Inflation data and the Fed policy announcement this coming week will likely play a strong role in determining future market direction. If inflation comes in hot, the Fed will likely have to hike more than once. If inflation continues to cool AND comes in at or below expectations, we could see a continuation of the very narrowly led rally. Markets have not been this lopsided in history with so many industry groups trading sideways or in downtrends. The advance/decline line across major indices speaks to this fact.
On Friday we reported on several exhaustion gap moves. Two of the more prominent exhaustion gaps were seen in Ford (F) and General Motors (GM) as they gapped higher on news that F had reached an agreement whereby its electric vehicles would be able to charge up as Tesla's Supercharger Stations. GM had previously reached such an agreement with TSLA. F reversed from an early gap-up open to close near its intraday lows while GM reversed even more sharply from opening gap-up highs to close back below its 200-dma, triggering a short-sale entry at the line which is then used as a covering guide.

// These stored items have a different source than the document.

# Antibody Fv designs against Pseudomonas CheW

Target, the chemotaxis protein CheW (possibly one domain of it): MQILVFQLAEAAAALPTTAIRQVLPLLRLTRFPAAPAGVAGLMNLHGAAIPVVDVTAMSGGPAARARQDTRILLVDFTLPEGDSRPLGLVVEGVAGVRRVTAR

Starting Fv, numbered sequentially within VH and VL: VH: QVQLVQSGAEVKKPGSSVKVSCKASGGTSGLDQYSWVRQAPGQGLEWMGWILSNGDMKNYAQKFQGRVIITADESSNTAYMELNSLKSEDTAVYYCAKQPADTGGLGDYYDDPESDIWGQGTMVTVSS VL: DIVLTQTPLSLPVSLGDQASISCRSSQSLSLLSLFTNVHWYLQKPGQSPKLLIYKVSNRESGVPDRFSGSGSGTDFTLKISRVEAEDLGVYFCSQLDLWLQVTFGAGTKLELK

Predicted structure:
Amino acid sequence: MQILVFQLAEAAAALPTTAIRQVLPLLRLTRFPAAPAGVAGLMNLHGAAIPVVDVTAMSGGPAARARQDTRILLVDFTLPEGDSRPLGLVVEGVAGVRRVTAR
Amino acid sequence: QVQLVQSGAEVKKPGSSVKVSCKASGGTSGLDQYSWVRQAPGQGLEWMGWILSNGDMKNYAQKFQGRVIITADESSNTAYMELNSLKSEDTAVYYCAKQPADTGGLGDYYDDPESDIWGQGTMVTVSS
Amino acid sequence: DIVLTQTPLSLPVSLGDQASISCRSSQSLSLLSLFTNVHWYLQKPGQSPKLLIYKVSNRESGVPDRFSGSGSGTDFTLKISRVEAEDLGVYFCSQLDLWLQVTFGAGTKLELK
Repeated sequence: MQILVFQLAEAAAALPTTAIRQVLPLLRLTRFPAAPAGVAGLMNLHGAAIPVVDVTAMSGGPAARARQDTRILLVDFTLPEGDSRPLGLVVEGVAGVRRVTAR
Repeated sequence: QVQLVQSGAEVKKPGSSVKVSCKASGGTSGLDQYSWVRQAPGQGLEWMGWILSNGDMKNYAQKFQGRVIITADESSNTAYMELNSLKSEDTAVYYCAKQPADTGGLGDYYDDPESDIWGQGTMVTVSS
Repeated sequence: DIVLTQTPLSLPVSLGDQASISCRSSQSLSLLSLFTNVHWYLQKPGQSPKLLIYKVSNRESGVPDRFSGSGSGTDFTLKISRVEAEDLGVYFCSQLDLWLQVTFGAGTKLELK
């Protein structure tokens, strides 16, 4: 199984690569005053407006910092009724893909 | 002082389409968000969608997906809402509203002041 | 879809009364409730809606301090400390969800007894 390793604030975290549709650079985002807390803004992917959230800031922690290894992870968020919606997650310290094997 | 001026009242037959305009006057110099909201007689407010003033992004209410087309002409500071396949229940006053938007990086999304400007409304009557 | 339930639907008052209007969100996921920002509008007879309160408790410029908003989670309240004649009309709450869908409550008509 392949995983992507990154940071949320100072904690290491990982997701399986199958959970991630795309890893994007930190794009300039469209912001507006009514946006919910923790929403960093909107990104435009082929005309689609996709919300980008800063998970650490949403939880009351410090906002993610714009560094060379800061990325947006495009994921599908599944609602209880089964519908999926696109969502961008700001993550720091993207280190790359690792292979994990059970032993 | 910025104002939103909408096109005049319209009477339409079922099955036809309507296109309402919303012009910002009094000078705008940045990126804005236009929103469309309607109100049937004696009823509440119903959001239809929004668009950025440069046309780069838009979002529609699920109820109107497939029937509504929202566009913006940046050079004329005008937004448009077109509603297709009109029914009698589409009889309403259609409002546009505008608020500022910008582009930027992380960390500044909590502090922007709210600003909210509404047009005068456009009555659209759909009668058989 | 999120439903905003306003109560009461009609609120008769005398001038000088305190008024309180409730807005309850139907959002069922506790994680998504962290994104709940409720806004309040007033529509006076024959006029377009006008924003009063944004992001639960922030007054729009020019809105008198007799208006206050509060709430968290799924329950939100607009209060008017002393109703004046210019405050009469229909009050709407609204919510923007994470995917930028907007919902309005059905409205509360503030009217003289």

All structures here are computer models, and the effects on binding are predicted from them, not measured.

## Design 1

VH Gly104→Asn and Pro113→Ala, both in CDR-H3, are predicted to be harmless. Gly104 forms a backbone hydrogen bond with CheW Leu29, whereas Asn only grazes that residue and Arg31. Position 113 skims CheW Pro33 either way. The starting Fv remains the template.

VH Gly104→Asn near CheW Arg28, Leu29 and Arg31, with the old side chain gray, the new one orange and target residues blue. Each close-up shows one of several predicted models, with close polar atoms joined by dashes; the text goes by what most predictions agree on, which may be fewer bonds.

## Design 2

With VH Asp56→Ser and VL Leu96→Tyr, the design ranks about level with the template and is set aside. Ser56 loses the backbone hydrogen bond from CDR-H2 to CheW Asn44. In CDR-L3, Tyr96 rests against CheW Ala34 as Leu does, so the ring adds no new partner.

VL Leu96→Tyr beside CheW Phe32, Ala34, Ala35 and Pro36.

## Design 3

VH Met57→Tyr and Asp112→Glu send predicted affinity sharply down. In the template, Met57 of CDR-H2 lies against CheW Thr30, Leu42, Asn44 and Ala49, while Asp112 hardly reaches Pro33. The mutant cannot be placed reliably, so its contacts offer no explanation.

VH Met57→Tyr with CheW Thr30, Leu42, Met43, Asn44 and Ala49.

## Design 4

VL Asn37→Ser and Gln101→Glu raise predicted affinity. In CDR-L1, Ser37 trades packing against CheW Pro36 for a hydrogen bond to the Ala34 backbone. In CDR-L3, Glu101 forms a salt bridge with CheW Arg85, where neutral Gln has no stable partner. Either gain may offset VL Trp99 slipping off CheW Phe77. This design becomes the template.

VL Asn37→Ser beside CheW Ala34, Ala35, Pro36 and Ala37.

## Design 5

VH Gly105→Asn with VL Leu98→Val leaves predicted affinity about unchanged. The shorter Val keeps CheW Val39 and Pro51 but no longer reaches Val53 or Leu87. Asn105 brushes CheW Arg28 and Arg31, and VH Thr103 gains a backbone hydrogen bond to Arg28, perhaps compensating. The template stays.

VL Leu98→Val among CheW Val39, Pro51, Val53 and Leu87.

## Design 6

Similar exhaustion moves were also seen in Roku (ROKU) and Tesla (TSLA). TSLA was of course gapping higher after an extended parabolic move to the upside from the late April and early May lows on the news of its agreement with F. This may turn out as an exhaustion gap with the simple idea of any break below the 242.02 intraday low of Friday's gap-up move triggering a short-sale entry using that same 242.02 level as a covering guide. ROKU rallied on Friday after its soon-to-be ex-CFO presented at research firm Rosenblatt's Age of AI Conference pitching what is essentially targeted advertising technology as the Age of AI.
We also revised our view on Adobe (ADBE) which was originally reported on as a buyable gap-up. Certainly, it can be treated as a buyable gap-up but if Friday's intraday low at 453.09 is broken it could easily trigger as a short-sale entry into the gap-up move. Note the extended nature of the current trend. Typically, buyable gap-up moves closer to an area of consolidation will have a better success rate. In addition, it is not advisable to take a position in this extended state given that ADBE is expected to report earnings this Thursday after the close.
Market Direction Model (MDM) remains on a CASH signal.